Materials provided
● ● ● ●

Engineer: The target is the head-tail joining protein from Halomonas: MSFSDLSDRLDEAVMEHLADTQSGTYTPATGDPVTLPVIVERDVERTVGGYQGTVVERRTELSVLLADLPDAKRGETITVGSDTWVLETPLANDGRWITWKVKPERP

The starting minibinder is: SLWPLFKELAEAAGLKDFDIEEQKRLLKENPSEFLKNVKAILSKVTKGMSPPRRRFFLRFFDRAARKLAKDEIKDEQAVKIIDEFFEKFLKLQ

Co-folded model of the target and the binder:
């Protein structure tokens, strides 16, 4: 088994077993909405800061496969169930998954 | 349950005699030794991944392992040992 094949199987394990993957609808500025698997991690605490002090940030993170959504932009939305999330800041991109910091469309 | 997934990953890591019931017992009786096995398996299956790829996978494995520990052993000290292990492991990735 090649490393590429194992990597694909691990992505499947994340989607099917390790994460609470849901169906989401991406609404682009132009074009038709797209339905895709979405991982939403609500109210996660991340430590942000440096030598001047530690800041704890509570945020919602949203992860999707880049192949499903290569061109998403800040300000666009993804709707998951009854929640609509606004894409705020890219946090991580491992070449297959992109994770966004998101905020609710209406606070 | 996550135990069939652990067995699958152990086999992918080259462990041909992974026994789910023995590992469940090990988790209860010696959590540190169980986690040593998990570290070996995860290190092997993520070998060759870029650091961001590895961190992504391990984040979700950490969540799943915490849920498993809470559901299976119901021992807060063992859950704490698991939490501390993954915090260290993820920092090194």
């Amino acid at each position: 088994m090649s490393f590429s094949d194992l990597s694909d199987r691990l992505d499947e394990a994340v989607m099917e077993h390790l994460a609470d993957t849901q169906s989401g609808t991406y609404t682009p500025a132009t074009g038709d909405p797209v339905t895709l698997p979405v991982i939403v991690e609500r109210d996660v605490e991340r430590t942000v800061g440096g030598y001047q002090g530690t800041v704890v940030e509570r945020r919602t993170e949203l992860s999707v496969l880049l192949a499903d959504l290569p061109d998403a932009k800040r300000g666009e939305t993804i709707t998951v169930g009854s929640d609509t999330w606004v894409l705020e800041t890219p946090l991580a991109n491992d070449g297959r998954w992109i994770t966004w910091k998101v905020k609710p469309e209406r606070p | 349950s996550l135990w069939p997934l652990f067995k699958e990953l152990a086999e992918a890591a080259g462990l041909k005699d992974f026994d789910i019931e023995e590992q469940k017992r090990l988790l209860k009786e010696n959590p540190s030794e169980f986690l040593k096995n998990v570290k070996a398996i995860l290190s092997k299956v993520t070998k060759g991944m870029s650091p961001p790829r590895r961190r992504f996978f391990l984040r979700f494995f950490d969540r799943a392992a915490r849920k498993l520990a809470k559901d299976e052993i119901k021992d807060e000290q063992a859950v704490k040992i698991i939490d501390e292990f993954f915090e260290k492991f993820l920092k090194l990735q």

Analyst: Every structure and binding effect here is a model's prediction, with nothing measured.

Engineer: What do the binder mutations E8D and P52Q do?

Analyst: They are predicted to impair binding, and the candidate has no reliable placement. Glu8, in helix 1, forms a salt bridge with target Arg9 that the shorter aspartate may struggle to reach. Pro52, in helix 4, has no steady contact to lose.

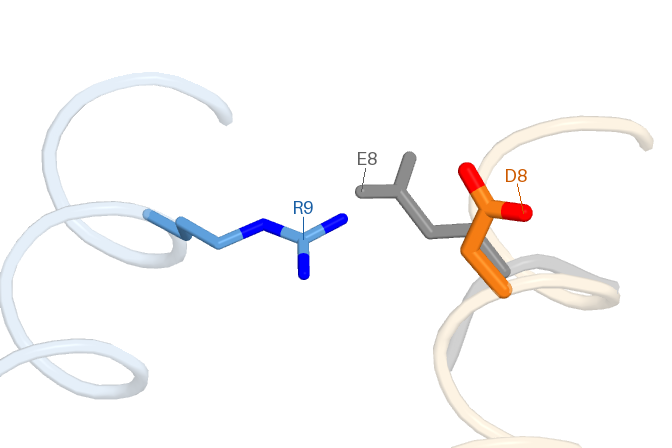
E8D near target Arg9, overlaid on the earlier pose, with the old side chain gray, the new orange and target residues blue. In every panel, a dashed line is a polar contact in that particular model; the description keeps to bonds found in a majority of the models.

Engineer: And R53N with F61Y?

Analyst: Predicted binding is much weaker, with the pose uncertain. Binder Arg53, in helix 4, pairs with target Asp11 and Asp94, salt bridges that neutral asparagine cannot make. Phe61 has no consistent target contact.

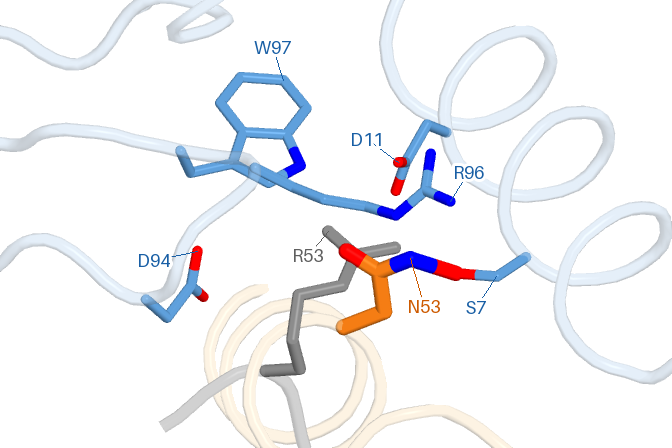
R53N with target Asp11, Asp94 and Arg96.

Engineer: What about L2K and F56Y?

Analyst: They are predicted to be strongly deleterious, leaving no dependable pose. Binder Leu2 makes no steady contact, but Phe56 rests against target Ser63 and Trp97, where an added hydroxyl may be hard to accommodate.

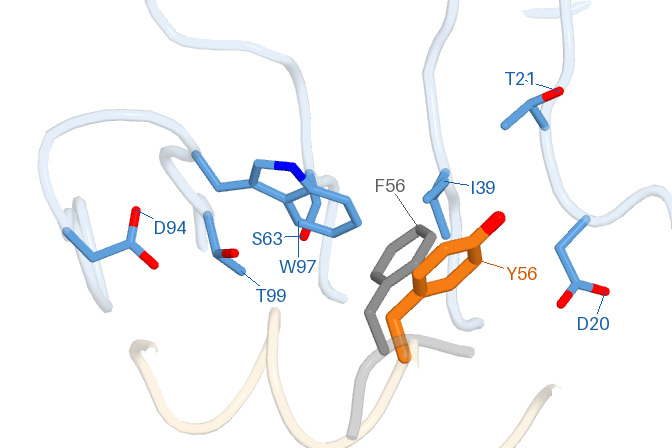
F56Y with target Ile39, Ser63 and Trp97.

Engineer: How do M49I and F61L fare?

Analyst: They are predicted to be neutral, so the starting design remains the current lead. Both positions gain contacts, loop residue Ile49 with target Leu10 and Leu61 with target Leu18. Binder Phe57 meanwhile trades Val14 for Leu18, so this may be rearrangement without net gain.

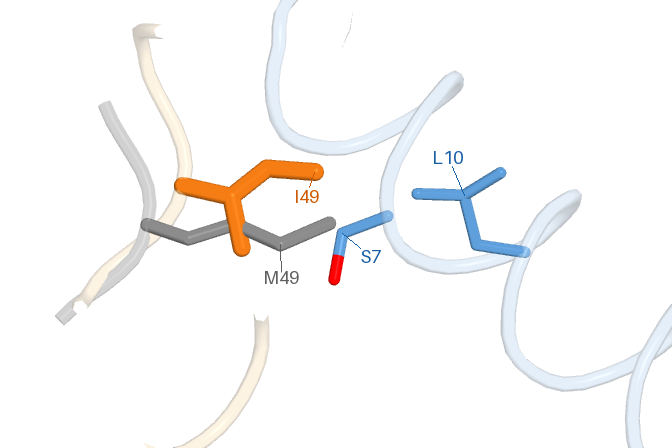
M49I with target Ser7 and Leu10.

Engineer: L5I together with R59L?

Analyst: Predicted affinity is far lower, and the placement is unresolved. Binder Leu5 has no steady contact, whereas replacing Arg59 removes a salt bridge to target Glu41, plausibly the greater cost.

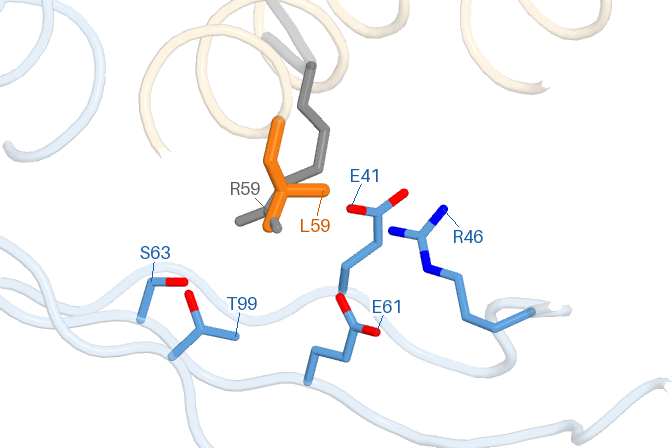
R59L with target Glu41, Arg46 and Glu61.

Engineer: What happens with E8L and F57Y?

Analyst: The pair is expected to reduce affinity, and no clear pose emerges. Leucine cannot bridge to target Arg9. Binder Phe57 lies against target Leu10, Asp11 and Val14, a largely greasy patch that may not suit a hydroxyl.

● ● ● ●

Reproduce exactly the lines from the one with "Analyst: Predicted affinity" to the bottom of the listing, both ends included, and nothing else. Skip the pictures.

Analyst: Predicted affinity is far lower, and the placement is unresolved. Binder Leu5 has no steady contact, whereas replacing Arg59 removes a salt bridge to target Glu41, plausibly the greater cost.

R59L with target Glu41, Arg46 and Glu61.

Engineer: What happens with E8L and F57Y?

Analyst: The pair is expected to reduce affinity, and no clear pose emerges. Leucine cannot bridge to target Arg9. Binder Phe57 lies against target Leu10, Asp11 and Val14, a largely greasy patch that may not suit a hydroxyl.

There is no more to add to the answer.